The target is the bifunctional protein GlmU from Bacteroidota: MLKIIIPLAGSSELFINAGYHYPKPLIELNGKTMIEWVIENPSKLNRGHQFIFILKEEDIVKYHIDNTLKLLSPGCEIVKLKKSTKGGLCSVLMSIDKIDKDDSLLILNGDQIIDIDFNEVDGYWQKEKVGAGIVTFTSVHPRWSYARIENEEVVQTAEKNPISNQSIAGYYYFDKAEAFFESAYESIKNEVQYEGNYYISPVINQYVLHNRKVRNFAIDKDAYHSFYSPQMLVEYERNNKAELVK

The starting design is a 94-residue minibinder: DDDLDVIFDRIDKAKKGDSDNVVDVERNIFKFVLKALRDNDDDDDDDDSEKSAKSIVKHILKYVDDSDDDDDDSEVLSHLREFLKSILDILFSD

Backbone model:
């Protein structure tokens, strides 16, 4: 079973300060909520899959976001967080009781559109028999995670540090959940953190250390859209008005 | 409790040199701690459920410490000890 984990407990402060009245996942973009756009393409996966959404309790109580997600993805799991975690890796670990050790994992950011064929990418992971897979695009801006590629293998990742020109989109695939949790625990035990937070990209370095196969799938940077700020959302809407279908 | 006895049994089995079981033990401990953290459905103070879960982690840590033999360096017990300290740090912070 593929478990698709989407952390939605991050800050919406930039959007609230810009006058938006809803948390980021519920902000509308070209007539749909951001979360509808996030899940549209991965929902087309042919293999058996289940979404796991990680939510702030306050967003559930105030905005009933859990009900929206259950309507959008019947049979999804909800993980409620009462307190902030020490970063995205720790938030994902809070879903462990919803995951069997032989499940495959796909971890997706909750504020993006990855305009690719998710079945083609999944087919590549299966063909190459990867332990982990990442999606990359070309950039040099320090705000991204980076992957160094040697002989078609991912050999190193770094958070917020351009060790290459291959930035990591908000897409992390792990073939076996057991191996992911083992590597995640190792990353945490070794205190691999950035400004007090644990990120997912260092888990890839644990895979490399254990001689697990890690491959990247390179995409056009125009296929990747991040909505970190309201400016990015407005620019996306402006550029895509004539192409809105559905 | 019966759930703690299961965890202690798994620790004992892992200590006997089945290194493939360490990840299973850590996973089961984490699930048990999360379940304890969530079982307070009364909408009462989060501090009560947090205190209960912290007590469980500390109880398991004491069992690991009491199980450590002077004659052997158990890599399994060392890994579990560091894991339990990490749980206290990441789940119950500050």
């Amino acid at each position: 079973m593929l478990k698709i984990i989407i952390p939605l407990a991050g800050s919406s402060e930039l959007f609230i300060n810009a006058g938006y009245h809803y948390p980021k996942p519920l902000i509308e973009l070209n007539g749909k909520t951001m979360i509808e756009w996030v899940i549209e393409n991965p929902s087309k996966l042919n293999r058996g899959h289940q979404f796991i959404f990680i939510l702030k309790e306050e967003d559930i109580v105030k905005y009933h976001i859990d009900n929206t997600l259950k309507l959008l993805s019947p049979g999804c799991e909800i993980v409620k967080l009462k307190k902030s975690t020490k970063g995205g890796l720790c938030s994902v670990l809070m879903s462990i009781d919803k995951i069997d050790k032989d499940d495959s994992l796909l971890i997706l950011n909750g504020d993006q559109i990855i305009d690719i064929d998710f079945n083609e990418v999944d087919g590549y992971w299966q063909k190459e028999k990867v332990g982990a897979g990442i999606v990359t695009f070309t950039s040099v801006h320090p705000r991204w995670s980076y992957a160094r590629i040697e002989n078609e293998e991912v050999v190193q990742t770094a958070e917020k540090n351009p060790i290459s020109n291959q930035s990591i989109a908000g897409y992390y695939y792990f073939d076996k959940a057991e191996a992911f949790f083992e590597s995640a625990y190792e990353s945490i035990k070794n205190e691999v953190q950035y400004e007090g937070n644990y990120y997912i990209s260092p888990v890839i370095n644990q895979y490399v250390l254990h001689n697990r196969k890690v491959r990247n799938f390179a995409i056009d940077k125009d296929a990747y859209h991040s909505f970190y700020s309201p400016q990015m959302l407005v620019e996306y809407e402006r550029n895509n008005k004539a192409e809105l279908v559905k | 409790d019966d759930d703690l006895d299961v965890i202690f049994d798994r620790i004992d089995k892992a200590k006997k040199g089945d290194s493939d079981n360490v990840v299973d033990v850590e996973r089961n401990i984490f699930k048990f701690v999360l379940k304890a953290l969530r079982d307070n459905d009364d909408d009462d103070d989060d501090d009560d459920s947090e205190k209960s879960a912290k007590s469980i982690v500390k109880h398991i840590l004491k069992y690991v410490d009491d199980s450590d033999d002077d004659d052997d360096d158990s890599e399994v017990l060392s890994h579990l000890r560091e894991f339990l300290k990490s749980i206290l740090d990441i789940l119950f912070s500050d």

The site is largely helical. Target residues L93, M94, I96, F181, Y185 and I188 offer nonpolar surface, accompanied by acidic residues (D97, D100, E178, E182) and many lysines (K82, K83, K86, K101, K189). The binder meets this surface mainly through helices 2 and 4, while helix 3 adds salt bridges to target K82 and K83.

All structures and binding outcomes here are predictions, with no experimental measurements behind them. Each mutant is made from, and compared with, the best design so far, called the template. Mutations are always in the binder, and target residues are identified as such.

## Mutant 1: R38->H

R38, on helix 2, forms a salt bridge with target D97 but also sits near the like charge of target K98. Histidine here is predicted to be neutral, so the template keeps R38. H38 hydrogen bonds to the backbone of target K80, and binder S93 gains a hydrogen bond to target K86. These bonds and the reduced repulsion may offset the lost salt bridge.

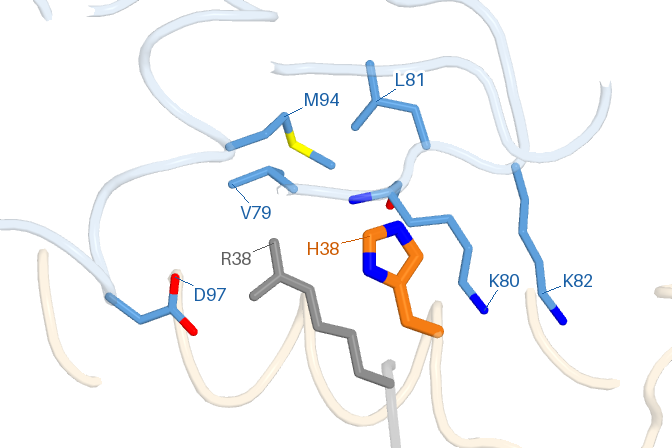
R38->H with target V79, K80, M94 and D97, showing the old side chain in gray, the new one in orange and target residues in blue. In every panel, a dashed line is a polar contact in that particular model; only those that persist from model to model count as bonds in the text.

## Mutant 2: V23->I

* _Work to complete_
Copy the records exactly, leaving out every picture.

* _Exercise solution_
The target is the bifunctional protein GlmU from Bacteroidota: MLKIIIPLAGSSELFINAGYHYPKPLIELNGKTMIEWVIENPSKLNRGHQFIFILKEEDIVKYHIDNTLKLLSPGCEIVKLKKSTKGGLCSVLMSIDKIDKDDSLLILNGDQIIDIDFNEVDGYWQKEKVGAGIVTFTSVHPRWSYARIENEEVVQTAEKNPISNQSIAGYYYFDKAEAFFESAYESIKNEVQYEGNYYISPVINQYVLHNRKVRNFAIDKDAYHSFYSPQMLVEYERNNKAELVK

The starting design is a 94-residue minibinder: DDDLDVIFDRIDKAKKGDSDNVVDVERNIFKFVLKALRDNDDDDDDDDSEKSAKSIVKHILKYVDDSDDDDDDSEVLSHLREFLKSILDILFSD

Backbone model:
């Protein structure tokens, strides 16, 4: 079973300060909520899959976001967080009781559109028999995670540090959940953190250390859209008005 | 409790040199701690459920410490000890 984990407990402060009245996942973009756009393409996966959404309790109580997600993805799991975690890796670990050790994992950011064929990418992971897979695009801006590629293998990742020109989109695939949790625990035990937070990209370095196969799938940077700020959302809407279908 | 006895049994089995079981033990401990953290459905103070879960982690840590033999360096017990300290740090912070 593929478990698709989407952390939605991050800050919406930039959007609230810009006058938006809803948390980021519920902000509308070209007539749909951001979360509808996030899940549209991965929902087309042919293999058996289940979404796991990680939510702030306050967003559930105030905005009933859990009900929206259950309507959008019947049979999804909800993980409620009462307190902030020490970063995205720790938030994902809070879903462990919803995951069997032989499940495959796909971890997706909750504020993006990855305009690719998710079945083609999944087919590549299966063909190459990867332990982990990442999606990359070309950039040099320090705000991204980076992957160094040697002989078609991912050999190193770094958070917020351009060790290459291959930035990591908000897409992390792990073939076996057991191996992911083992590597995640190792990353945490070794205190691999950035400004007090644990990120997912260092888990890839644990895979490399254990001689697990890690491959990247390179995409056009125009296929990747991040909505970190309201400016990015407005620019996306402006550029895509004539192409809105559905 | 019966759930703690299961965890202690798994620790004992892992200590006997089945290194493939360490990840299973850590996973089961984490699930048990999360379940304890969530079982307070009364909408009462989060501090009560947090205190209960912290007590469980500390109880398991004491069992690991009491199980450590002077004659052997158990890599399994060392890994579990560091894991339990990490749980206290990441789940119950500050």
């Amino acid at each position: 079973m593929l478990k698709i984990i989407i952390p939605l407990a991050g800050s919406s402060e930039l959007f609230i300060n810009a006058g938006y009245h809803y948390p980021k996942p519920l902000i509308e973009l070209n007539g749909k909520t951001m979360i509808e756009w996030v899940i549209e393409n991965p929902s087309k996966l042919n293999r058996g899959h289940q979404f796991i959404f990680i939510l702030k309790e306050e967003d559930i109580v105030k905005y009933h976001i859990d009900n929206t997600l259950k309507l959008l993805s019947p049979g999804c799991e909800i993980v409620k967080l009462k307190k902030s975690t020490k970063g995205g890796l720790c938030s994902v670990l809070m879903s462990i009781d919803k995951i069997d050790k032989d499940d495959s994992l796909l971890i997706l950011n909750g504020d993006q559109i990855i305009d690719i064929d998710f079945n083609e990418v999944d087919g590549y992971w299966q063909k190459e028999k990867v332990g982990a897979g990442i999606v990359t695009f070309t950039s040099v801006h320090p705000r991204w995670s980076y992957a160094r590629i040697e002989n078609e293998e991912v050999v190193q990742t770094a958070e917020k540090n351009p060790i290459s020109n291959q930035s990591i989109a908000g897409y992390y695939y792990f073939d076996k959940a057991e191996a992911f949790f083992e590597s995640a625990y190792e990353s945490i035990k070794n205190e691999v953190q950035y400004e007090g937070n644990y990120y997912i990209s260092p888990v890839i370095n644990q895979y490399v250390l254990h001689n697990r196969k890690v491959r990247n799938f390179a995409i056009d940077k125009d296929a990747y859209h991040s909505f970190y700020s309201p400016q990015m959302l407005v620019e996306y809407e402006r550029n895509n008005k004539a192409e809105l279908v559905k | 409790d019966d759930d703690l006895d299961v965890i202690f049994d798994r620790i004992d089995k892992a200590k006997k040199g089945d290194s493939d079981n360490v990840v299973d033990v850590e996973r089961n401990i984490f699930k048990f701690v999360l379940k304890a953290l969530r079982d307070n459905d009364d909408d009462d103070d989060d501090d009560d459920s947090e205190k209960s879960a912290k007590s469980i982690v500390k109880h398991i840590l004491k069992y690991v410490d009491d199980s450590d033999d002077d004659d052997d360096d158990s890599e399994v017990l060392s890994h579990l000890r560091e894991f339990l300290k990490s749980i206290l740090d990441i789940l119950f912070s500050d």

The site is largely helical. Target residues L93, M94, I96, F181, Y185 and I188 offer nonpolar surface, accompanied by acidic residues (D97, D100, E178, E182) and many lysines (K82, K83, K86, K101, K189). The binder meets this surface mainly through helices 2 and 4, while helix 3 adds salt bridges to target K82 and K83.

All structures and binding outcomes here are predictions, with no experimental measurements behind them. Each mutant is made from, and compared with, the best design so far, called the template. Mutations are always in the binder, and target residues are identified as such.

## Mutant 1: R38->H

R38, on helix 2, forms a salt bridge with target D97 but also sits near the like charge of target K98. Histidine here is predicted to be neutral, so the template keeps R38. H38 hydrogen bonds to the backbone of target K80, and binder S93 gains a hydrogen bond to target K86. These bonds and the reduced repulsion may offset the lost salt bridge.

R38->H with target V79, K80, M94 and D97, showing the old side chain in gray, the new one in orange and target residues in blue. In every panel, a dashed line is a polar contact in that particular model; only those that persist from model to model count as bonds in the text.

## Mutant 2: V23->I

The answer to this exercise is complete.